Entire books are written on search/sort algorithms. You aren't going to find an "absolute fastest" assuming a worst case scenario because different sorts have different worst-case situations.
If you have a sufficiently huge data set, you're probably looking at sorting individual bins of data, then using merge-sort to merge those bins. But at this point, we're talking data sets huge enough to be VASTLY larger than main memory.
I guess the most correct answer would be "it depends".
It depends both on the type of data and the type of resources. For example there are parallel algorithms that beat Quicksort, but given how you asked the question it's unlikely you have access them.

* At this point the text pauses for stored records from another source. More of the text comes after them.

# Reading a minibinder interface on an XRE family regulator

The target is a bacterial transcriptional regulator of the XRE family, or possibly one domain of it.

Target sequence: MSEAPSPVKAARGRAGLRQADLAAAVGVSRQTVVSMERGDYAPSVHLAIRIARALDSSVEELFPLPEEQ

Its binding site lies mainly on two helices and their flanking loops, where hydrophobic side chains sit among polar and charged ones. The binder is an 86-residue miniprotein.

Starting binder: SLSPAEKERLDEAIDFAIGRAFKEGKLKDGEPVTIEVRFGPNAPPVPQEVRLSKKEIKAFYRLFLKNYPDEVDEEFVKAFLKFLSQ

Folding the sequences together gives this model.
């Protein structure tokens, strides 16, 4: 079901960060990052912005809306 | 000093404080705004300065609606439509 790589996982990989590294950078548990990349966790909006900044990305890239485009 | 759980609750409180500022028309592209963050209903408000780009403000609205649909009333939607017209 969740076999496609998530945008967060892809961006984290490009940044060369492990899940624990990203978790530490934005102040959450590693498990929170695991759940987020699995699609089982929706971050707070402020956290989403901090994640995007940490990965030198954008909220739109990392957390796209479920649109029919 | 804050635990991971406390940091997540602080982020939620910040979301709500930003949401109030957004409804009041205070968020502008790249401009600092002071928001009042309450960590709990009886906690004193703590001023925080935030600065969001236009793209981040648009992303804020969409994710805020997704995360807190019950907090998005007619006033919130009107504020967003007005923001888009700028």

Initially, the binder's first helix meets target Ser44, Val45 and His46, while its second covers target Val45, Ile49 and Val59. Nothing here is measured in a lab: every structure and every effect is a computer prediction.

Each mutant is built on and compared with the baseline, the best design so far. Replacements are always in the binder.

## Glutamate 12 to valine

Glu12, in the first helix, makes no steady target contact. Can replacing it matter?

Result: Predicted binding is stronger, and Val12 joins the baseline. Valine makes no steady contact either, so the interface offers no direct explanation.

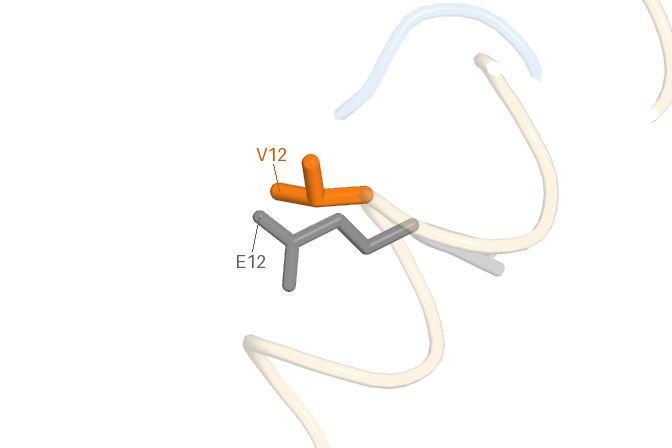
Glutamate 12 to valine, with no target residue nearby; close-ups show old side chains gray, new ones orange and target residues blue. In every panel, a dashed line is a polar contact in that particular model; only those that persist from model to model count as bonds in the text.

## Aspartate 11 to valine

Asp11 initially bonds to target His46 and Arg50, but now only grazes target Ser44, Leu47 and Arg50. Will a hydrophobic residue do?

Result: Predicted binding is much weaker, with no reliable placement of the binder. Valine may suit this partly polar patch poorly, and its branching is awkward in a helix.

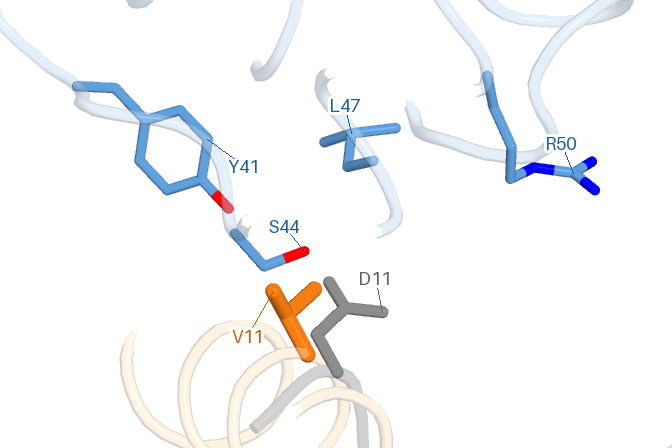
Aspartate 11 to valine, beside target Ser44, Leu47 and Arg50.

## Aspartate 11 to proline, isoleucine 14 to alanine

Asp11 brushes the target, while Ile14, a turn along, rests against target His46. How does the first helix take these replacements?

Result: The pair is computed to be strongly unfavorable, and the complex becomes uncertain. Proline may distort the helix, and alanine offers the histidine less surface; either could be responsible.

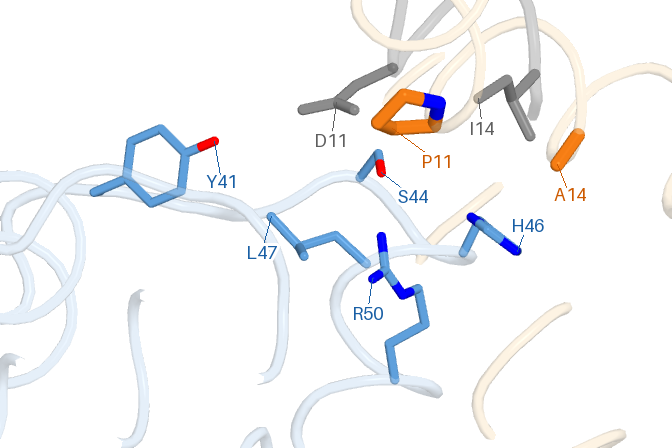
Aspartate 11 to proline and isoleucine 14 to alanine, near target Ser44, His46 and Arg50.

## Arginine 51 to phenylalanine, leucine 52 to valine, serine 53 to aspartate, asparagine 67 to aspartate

There are times when the "worst case" for one algorithm is "best case" for another (nearly sorted data is problematic with Quick and Merge, but fast with much simpler techniques).
It depends on the size, according to the Big O notation O(n).
Here is a list of sorting algorithms BEST AND WORST CASE for you to compare.
My preference is the 2 way MergeSort
Assuming randomly sorted data, quicksort.
O(nlog n) mean case, O(n^2) in the worst case, but that requires highly non-random data.
You might want to describe your data set characteristics.
See Quick Sort Vs Merge Sort for a comparison of Quicksort and Mergesort, which are two of the better algorithms in most cases.
It all depends on the data you're trying to sort. Different algorithms have different speeds for different data. an O(n) algorithm may be slower than an O(n^2) algorithm, depending on what kind of data you're working with.
I've always preferred merge sort, as it's stable (meaning that if two elements are equal from a sorting perspective, then their relative order is explicitly preserved), but quicksort is good as well.
The lowest upper bound on Turing machines is achieved by merge sort, that is O(n log n). Though quick sort might be better on some datasets.
You can't go lower than O(n log n) unless you're using special hardware (e.g. hardware supported bead sort, other non-comparison sorts).
On the importance of specifying your problem: radix sort might be the fastest, but it's only usable when your data has fixed-length keys that can be broken down into independent small pieces. That limits its usefulness in the general case, and explains why more people haven't heard of it.
http://en.wikipedia.org/wiki/Radix_sort
P.S. This is an O(k*n) algorithm, where k is the size of the key.